From Christine Stevenson, Chief Executive

I acknowledge that this letter should not have been able to be sent.

I would like to apologise for the distress that this has caused to those impacted by the tragic events of 15 March.

We have taken swift action to ensure that our processes are as effective as we need them to be. With immediate effect, this prisoner will not be able to send or receive any mail until we have absolute assurance that the process in place for screening and assessing his correspondence upholds the safety of the public, both in New Zealand and internationally.

This prisoner has been in our custody for five months. During this time he has been safely and securely managed by highly professional staff, with full regard to the need to uphold the law and manage the unprecedented risk that he presents to the safety of the community, our staff, other prisoners and himself.

It is a fine balance to uphold our lawful obligations and mitigate all potential risks posed by the prisoner, however, we are absolutely committed to ensuring that he has no opportunity to cause harm or distress, either directly or indirectly.


We are legislatively required to manage prisoners in accordance with the Corrections Act 2004 and our international obligations for the treatment of all prisoners. Sending mail is a legislatively required minimum entitlement under the Act. Mail can be withheld in a very limited number of circumstances, and we have withheld some of his mail where concerns have been identified.

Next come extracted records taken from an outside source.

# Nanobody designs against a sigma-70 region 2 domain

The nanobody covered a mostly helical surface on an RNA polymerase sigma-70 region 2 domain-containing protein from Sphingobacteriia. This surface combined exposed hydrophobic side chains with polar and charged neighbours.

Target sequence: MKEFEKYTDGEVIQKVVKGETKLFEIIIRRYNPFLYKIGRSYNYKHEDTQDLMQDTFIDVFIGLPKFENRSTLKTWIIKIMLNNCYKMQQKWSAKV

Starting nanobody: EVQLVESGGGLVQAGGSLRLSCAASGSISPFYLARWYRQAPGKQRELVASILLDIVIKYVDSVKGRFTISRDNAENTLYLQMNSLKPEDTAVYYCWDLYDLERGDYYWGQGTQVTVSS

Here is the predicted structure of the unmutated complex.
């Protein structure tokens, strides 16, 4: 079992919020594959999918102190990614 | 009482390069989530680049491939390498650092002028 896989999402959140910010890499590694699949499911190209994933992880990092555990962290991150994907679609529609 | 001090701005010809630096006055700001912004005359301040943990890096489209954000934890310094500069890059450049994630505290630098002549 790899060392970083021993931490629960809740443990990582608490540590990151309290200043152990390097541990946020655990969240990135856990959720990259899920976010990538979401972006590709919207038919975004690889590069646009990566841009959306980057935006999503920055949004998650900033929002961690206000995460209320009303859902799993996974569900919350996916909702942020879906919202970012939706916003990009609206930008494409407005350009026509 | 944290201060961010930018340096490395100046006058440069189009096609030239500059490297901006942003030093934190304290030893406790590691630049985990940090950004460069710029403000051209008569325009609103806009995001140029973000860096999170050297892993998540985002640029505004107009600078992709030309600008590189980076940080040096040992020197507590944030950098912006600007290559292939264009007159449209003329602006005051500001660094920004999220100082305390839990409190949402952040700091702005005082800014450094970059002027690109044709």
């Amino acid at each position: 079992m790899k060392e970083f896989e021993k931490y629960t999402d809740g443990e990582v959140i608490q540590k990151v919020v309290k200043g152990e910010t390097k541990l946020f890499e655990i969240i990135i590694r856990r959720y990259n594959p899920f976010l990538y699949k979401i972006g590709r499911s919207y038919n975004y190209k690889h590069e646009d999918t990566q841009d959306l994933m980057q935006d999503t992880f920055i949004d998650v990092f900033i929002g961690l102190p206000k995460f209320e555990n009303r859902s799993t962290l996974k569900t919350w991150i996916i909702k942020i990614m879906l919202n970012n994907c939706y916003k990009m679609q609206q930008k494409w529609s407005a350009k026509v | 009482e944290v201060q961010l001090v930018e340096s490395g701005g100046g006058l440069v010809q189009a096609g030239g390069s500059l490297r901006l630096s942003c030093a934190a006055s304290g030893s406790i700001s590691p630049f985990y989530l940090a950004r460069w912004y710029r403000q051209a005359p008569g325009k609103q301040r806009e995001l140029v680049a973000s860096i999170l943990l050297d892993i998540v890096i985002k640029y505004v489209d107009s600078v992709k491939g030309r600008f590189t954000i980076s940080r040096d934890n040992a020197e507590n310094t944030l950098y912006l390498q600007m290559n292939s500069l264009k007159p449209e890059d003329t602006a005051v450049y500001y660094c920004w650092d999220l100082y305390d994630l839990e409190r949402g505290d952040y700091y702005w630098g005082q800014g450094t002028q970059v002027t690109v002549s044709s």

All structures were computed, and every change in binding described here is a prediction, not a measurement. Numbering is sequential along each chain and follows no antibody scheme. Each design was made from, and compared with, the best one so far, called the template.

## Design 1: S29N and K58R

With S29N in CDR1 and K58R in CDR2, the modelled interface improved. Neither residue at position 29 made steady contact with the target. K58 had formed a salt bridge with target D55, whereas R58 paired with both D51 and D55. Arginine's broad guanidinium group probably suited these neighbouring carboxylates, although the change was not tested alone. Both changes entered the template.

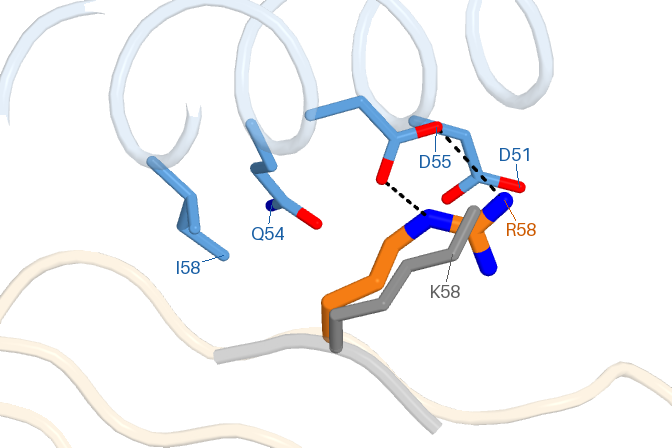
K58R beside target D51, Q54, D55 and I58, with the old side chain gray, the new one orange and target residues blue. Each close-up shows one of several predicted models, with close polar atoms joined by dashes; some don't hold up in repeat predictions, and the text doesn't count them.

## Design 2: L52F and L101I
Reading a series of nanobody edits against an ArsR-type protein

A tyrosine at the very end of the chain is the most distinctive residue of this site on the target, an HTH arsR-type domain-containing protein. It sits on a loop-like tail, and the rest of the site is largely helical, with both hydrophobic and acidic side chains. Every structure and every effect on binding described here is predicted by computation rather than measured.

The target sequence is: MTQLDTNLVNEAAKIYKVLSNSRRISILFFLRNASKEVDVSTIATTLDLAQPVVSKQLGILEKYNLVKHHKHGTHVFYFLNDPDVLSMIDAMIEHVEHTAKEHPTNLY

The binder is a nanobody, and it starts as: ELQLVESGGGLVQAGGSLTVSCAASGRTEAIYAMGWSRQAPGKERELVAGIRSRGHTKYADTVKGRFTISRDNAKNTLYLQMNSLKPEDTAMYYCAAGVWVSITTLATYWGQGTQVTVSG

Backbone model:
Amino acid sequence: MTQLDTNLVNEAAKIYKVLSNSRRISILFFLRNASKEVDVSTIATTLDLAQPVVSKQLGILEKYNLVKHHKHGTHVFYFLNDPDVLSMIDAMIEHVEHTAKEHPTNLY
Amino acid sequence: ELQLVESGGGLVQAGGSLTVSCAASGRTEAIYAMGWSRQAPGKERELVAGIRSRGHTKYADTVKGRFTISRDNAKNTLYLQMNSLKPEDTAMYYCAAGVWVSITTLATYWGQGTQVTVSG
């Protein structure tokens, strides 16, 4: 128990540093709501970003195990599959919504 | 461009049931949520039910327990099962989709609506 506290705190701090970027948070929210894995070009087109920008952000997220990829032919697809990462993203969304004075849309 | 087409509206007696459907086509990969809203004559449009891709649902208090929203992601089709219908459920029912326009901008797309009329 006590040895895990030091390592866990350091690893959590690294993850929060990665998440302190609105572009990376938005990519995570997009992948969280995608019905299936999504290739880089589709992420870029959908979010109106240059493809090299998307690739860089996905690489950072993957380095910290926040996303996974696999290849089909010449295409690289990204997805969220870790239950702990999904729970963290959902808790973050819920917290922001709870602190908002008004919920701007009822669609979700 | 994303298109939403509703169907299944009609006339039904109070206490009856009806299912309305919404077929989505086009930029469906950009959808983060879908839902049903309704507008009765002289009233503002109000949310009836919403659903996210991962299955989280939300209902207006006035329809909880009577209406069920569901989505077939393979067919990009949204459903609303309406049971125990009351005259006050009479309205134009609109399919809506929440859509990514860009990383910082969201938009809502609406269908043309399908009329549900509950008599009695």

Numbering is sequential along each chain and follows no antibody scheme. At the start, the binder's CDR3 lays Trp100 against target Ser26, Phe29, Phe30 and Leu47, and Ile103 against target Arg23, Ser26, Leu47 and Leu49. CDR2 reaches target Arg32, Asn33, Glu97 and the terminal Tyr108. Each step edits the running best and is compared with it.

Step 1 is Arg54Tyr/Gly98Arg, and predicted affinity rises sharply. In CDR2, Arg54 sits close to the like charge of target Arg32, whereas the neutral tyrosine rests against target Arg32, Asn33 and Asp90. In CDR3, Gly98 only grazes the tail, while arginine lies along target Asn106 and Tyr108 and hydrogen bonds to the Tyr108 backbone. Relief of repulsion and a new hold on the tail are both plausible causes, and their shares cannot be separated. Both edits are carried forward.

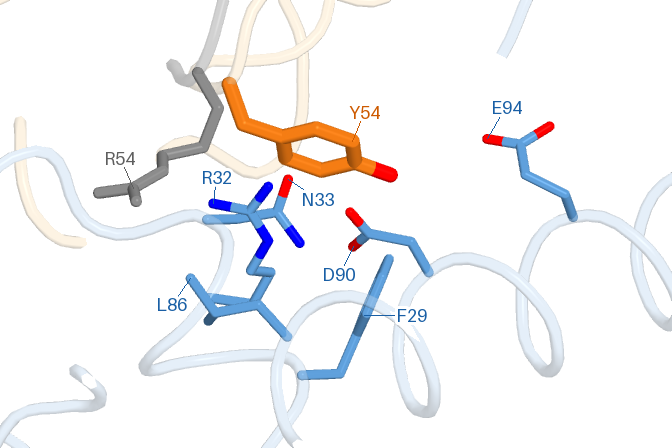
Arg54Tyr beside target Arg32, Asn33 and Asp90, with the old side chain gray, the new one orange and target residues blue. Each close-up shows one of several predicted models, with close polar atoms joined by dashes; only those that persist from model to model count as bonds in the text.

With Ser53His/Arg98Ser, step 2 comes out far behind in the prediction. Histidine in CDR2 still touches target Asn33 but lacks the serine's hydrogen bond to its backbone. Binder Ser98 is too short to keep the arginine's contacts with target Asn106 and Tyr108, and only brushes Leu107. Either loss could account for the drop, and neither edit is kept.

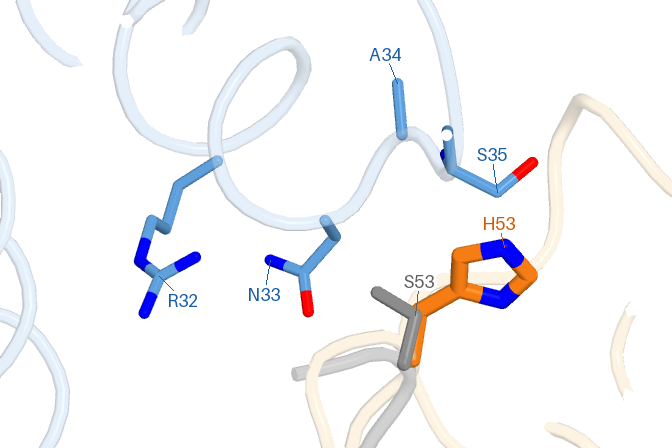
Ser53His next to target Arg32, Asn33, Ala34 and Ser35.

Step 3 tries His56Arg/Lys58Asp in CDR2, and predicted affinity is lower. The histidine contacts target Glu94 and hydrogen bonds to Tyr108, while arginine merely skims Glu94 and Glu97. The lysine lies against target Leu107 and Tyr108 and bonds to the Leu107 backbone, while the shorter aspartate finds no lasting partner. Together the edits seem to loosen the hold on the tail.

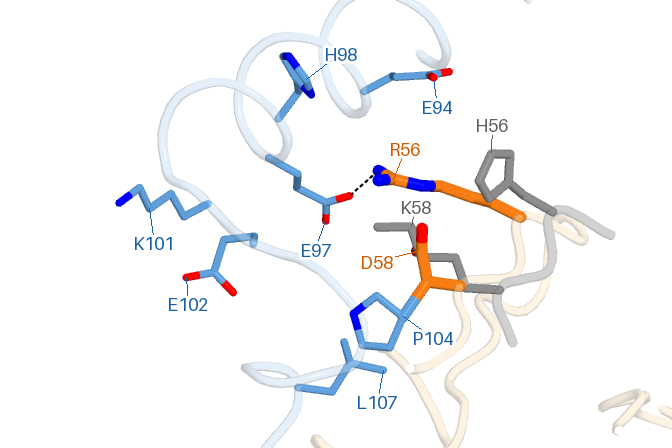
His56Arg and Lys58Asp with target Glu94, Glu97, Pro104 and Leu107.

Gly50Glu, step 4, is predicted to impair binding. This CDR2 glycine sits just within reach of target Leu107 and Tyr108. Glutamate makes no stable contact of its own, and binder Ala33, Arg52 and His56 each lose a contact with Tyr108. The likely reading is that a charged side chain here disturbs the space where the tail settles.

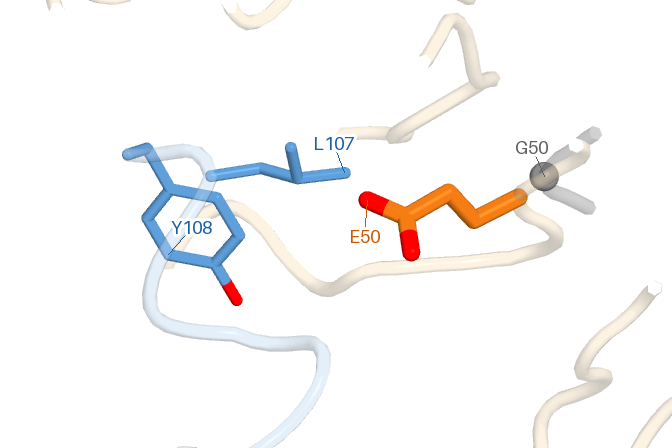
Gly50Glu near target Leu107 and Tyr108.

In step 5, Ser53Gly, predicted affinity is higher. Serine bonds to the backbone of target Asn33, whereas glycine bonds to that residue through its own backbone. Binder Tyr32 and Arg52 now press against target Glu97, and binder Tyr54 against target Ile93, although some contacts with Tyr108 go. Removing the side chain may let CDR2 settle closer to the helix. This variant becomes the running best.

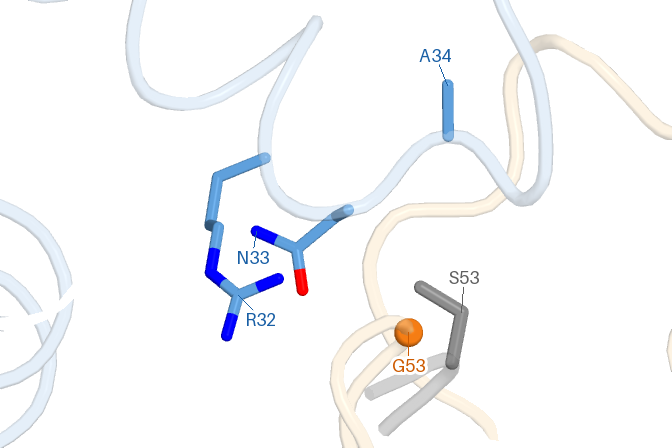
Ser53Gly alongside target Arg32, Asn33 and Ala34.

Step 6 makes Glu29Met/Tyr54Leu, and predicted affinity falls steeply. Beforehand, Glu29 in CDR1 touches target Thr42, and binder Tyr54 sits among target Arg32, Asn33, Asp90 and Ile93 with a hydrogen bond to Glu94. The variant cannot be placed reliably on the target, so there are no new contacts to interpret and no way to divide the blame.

We have never managed a prisoner like this before and the risk he presents is unparalleled. Our overriding priority is the safety of the public, and we will continue to work with our partner agencies to ensure that we have the right skills, capability and experience to continually assess any threat that this prisoner, or his correspondence poses.

In addition, we are working to provide our Minister with advice about what legislative changes could be made to further strengthen our management of this prisoner.